Leur approche continue d’inspirer de nombreux pratiquants et enseignants aujourd’hui, soulignant que la diversité des écoles ne constitue pas une opposition, mais une richesse permettant d’approfondir la compréhension et la pratique du Dharma sous de multiples angles.

De l'Asie à l'ensemble de la planète

On observe ainsi que pendant vingt-cing siècles, le bouddhisme se diffuse dans toute l’Asie par vagues successives. Chaque pays développe ses traductions des textes fondamentaux et ses propres écoles bouddhistes. De nombreux grands maîtres respectés et pratiquants réalisés émergent dans chaque tradition.

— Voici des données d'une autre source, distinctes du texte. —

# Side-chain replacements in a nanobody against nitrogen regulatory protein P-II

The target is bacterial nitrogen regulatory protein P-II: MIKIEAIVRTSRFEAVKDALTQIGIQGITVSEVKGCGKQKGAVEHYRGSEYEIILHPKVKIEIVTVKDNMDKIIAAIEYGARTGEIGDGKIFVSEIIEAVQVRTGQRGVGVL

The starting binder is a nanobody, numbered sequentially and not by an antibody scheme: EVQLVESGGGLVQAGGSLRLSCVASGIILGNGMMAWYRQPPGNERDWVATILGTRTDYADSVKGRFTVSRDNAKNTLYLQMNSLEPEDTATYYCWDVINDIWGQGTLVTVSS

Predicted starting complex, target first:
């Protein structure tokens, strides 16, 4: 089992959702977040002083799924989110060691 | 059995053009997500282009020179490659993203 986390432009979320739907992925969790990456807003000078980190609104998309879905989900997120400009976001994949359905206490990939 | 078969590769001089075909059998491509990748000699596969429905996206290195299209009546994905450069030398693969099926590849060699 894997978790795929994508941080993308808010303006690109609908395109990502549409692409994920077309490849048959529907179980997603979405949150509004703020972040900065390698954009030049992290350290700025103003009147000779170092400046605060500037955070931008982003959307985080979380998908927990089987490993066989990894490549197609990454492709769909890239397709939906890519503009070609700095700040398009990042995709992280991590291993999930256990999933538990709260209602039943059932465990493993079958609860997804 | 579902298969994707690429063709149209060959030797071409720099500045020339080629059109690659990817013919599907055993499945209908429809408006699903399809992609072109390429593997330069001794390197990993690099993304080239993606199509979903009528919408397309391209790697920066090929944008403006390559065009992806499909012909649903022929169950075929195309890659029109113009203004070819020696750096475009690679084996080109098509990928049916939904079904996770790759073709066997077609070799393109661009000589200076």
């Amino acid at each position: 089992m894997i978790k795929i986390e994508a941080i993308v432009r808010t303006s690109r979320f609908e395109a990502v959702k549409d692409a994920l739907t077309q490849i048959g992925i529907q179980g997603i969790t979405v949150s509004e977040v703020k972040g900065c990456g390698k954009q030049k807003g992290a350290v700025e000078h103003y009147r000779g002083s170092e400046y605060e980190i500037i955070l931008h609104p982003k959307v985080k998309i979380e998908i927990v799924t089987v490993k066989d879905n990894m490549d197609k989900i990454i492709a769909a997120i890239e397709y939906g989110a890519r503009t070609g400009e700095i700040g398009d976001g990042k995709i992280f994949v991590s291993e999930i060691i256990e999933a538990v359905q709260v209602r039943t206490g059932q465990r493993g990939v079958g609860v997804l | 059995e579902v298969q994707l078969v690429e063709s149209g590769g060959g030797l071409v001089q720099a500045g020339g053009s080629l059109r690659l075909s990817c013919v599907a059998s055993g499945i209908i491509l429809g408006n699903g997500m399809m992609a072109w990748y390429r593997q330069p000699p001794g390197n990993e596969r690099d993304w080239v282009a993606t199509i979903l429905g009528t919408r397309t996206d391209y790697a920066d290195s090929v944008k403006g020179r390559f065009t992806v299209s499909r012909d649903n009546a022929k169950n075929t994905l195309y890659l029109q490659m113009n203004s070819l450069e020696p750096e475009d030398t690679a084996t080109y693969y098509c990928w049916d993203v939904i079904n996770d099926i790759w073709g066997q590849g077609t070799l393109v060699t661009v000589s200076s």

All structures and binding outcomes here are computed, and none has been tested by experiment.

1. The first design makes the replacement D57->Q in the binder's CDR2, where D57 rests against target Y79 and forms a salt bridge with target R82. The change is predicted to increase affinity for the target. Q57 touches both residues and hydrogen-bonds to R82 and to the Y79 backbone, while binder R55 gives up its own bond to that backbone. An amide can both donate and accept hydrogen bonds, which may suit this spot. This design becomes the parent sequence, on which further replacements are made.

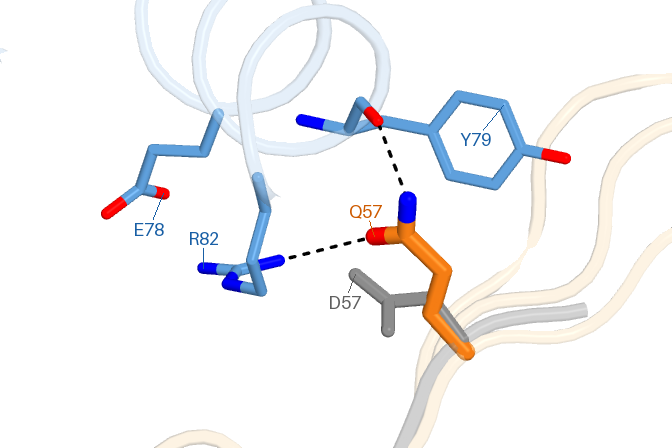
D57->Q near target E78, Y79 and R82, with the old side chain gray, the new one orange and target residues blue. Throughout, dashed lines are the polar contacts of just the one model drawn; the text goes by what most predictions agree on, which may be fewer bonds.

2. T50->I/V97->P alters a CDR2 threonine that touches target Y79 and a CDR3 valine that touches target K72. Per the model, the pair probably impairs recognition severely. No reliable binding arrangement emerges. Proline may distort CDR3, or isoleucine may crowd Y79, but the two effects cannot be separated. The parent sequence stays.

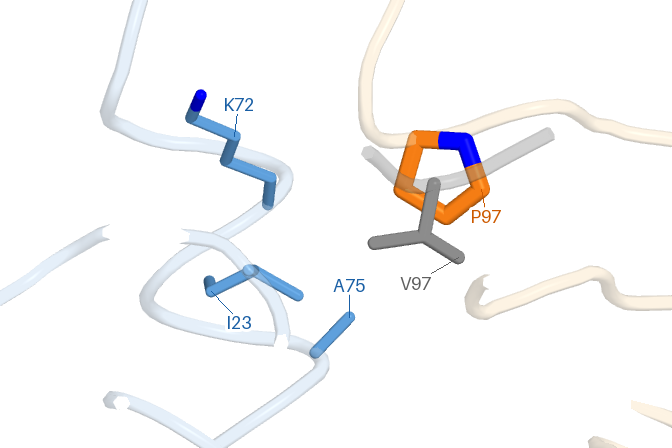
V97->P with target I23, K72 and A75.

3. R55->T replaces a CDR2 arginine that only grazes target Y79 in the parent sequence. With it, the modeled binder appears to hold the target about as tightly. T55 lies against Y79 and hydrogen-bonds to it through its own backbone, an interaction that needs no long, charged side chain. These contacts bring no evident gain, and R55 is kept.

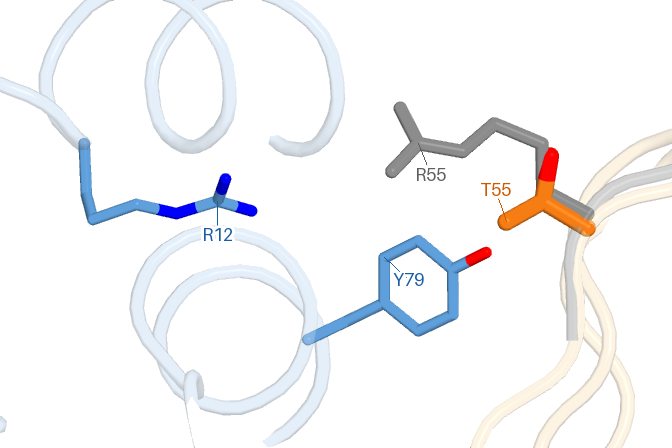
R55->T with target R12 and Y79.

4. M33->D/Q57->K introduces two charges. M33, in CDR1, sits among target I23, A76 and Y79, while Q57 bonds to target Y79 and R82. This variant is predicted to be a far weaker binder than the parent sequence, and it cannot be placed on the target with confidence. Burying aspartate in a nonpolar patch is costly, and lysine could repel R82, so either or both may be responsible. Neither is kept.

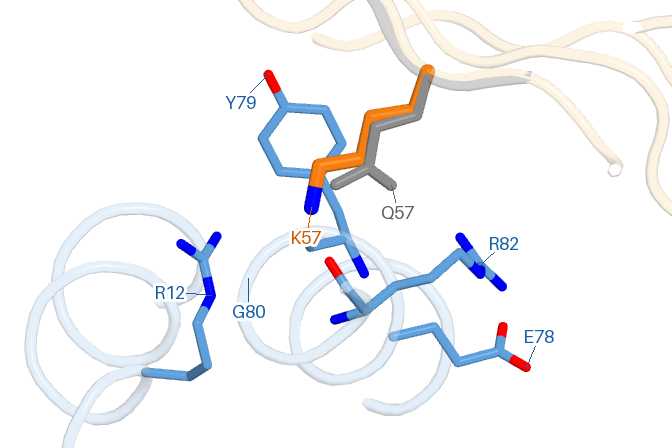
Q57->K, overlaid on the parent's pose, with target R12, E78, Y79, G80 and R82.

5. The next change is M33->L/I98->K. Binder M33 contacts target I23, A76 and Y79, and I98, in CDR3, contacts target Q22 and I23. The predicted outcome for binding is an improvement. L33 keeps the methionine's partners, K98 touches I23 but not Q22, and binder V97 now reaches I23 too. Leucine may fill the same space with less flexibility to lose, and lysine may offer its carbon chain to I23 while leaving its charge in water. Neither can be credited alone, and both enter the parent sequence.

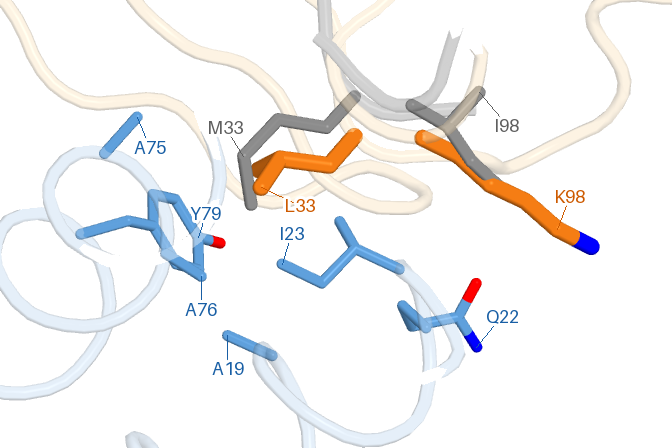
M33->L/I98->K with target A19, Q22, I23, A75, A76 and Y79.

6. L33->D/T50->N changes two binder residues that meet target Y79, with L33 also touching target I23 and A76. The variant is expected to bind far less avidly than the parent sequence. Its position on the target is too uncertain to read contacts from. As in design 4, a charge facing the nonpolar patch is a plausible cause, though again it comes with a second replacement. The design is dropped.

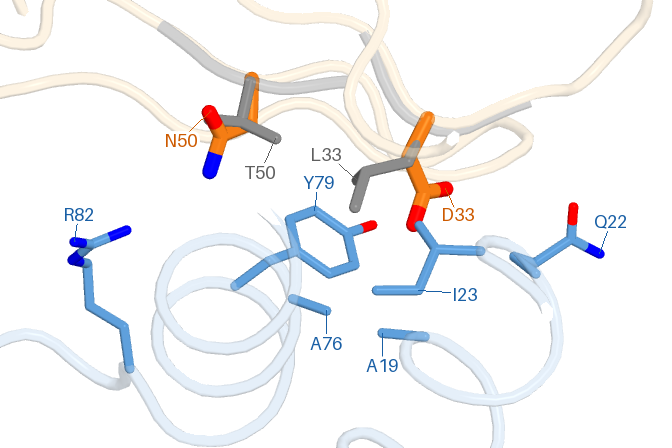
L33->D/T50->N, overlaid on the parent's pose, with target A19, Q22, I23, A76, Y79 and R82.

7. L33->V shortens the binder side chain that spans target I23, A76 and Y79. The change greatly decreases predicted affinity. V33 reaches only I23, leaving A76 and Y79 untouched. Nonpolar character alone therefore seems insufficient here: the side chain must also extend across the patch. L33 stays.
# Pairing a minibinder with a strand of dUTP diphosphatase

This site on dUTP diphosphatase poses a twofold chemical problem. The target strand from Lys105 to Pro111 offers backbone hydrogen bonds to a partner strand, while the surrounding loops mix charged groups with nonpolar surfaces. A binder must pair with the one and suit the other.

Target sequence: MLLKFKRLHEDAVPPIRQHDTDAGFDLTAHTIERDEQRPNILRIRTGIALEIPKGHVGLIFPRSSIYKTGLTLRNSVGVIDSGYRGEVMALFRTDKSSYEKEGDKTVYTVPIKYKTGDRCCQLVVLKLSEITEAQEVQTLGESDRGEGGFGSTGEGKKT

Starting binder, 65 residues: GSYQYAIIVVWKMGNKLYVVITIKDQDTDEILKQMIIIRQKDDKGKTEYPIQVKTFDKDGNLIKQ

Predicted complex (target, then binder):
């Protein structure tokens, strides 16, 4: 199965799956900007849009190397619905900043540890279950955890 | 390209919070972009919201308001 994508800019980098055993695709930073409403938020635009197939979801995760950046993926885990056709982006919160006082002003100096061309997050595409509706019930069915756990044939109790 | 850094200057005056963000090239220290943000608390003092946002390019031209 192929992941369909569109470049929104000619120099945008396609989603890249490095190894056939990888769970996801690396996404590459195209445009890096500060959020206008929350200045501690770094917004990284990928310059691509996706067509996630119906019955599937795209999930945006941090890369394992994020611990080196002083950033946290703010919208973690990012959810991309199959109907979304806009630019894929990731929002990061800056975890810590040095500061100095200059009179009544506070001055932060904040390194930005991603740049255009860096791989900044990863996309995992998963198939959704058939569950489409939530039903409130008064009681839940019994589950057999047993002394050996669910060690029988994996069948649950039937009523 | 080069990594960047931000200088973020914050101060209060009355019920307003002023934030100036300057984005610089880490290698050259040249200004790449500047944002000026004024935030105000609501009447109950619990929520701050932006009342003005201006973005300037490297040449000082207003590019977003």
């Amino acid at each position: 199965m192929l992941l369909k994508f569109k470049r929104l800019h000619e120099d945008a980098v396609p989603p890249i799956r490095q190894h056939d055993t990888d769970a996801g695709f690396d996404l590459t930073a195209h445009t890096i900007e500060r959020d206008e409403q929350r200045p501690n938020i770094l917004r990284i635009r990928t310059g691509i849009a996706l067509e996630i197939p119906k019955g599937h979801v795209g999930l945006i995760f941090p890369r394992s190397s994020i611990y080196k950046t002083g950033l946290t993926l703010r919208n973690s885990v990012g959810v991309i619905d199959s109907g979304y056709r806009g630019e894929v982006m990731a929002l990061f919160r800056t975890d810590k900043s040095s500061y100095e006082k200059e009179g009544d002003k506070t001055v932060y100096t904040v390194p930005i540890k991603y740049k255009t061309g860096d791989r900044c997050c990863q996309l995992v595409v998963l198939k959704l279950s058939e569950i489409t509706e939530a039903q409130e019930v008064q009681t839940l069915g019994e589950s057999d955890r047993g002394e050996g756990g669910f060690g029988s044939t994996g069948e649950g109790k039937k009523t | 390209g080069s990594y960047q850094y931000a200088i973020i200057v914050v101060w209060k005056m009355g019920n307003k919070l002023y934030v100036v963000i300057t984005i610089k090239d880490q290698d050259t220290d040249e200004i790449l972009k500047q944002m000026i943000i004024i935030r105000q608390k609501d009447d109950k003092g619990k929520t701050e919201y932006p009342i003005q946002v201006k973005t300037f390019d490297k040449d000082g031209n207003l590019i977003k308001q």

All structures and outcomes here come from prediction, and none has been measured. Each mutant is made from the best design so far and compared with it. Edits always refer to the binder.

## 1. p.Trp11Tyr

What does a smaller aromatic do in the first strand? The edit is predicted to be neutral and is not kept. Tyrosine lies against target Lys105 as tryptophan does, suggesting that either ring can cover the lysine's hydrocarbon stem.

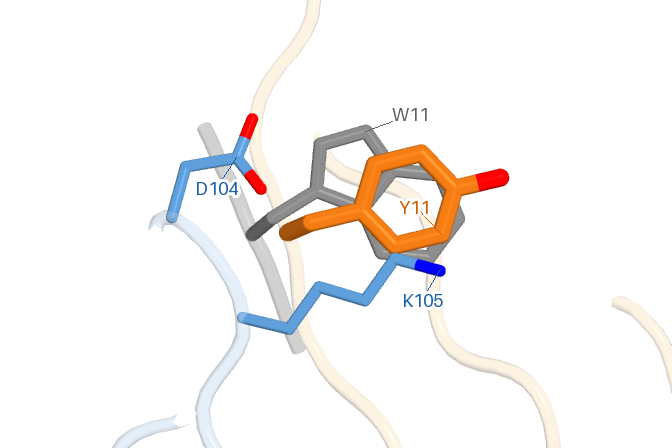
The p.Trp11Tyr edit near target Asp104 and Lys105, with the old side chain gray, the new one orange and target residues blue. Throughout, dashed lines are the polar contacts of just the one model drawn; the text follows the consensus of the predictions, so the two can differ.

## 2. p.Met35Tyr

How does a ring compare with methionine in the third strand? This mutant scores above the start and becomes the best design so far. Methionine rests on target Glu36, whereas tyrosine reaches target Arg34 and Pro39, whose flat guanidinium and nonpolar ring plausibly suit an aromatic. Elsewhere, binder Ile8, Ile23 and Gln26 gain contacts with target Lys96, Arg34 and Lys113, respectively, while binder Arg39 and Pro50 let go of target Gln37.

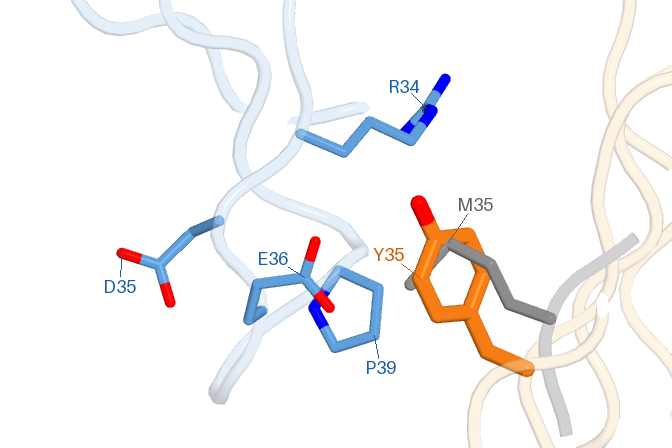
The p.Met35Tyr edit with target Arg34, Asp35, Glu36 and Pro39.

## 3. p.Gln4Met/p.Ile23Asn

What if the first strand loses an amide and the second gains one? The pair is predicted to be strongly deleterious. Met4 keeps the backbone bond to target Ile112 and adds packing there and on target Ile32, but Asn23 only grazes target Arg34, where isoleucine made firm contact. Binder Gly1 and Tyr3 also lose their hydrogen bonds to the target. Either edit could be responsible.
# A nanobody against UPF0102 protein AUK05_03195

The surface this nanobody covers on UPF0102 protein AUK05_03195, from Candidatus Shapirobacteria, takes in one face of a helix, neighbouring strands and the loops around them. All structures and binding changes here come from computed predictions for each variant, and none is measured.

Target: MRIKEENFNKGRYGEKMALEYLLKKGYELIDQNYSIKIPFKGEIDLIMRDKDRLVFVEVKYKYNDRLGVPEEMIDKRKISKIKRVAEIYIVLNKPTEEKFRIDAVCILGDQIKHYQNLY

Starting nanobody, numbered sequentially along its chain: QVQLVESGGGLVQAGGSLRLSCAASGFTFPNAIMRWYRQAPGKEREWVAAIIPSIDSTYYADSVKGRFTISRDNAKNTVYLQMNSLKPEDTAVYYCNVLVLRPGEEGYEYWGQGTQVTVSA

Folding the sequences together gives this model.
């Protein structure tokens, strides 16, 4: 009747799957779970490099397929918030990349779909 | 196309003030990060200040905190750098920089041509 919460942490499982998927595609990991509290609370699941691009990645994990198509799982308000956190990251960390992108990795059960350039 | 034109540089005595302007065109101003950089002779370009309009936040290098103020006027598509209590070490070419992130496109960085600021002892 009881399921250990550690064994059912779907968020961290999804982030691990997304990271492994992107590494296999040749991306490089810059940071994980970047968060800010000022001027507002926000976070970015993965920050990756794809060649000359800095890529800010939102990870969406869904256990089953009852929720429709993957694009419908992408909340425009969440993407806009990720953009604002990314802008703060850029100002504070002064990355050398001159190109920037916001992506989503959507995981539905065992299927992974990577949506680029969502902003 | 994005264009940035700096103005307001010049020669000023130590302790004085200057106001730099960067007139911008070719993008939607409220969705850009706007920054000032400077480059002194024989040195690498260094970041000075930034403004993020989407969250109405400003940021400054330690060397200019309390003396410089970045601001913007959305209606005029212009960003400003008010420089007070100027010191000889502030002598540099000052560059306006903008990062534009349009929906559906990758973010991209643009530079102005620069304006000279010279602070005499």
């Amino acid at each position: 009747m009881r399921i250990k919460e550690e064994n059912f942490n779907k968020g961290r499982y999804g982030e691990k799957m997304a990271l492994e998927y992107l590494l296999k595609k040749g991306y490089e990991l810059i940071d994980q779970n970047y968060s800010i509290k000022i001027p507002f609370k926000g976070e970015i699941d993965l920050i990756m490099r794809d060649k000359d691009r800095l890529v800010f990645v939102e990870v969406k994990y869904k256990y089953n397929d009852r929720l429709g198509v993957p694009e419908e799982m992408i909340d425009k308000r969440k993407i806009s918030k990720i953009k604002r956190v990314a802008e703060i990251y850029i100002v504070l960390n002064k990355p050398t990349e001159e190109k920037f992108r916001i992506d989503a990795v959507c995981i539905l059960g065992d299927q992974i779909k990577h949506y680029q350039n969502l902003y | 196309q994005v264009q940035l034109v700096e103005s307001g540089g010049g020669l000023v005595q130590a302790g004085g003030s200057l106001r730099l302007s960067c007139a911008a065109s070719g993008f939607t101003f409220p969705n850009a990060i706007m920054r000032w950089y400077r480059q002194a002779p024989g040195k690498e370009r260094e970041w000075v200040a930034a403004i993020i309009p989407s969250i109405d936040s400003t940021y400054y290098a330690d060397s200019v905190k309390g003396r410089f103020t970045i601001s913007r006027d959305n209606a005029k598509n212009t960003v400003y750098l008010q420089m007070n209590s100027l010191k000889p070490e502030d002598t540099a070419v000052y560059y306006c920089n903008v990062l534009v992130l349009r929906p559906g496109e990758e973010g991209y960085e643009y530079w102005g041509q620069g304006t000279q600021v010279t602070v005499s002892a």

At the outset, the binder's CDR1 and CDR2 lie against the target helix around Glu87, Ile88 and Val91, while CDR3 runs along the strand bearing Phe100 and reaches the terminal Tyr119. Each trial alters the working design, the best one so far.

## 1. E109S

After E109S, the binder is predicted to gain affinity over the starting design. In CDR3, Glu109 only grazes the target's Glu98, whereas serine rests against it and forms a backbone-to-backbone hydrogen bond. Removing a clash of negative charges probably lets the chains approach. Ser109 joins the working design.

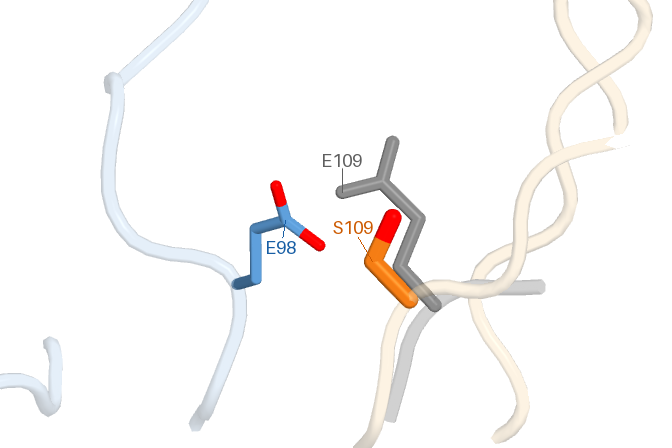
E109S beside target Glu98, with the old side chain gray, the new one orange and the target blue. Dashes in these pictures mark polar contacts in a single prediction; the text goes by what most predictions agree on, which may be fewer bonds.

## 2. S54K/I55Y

Après s’être adapté aux différentes cultures asiatiques, au XXe siècle, l’enseignement du Bouddha se diffuse presque partout dans le monde. L’invasion du Tibet par la Chine au milieu du siècle pousse à l’exil de nombreux tibétains, dont Sa Sainteté le Dalaï Lama, qui trouve refuge en Inde. Depuis l’Inde, le Népal et le Bhoutan, les différentes écoles tibétaines, la tradition du bouddhisme vajrayana et la philosophie bouddhiste se répandent en Amérique du Nord et en Europe.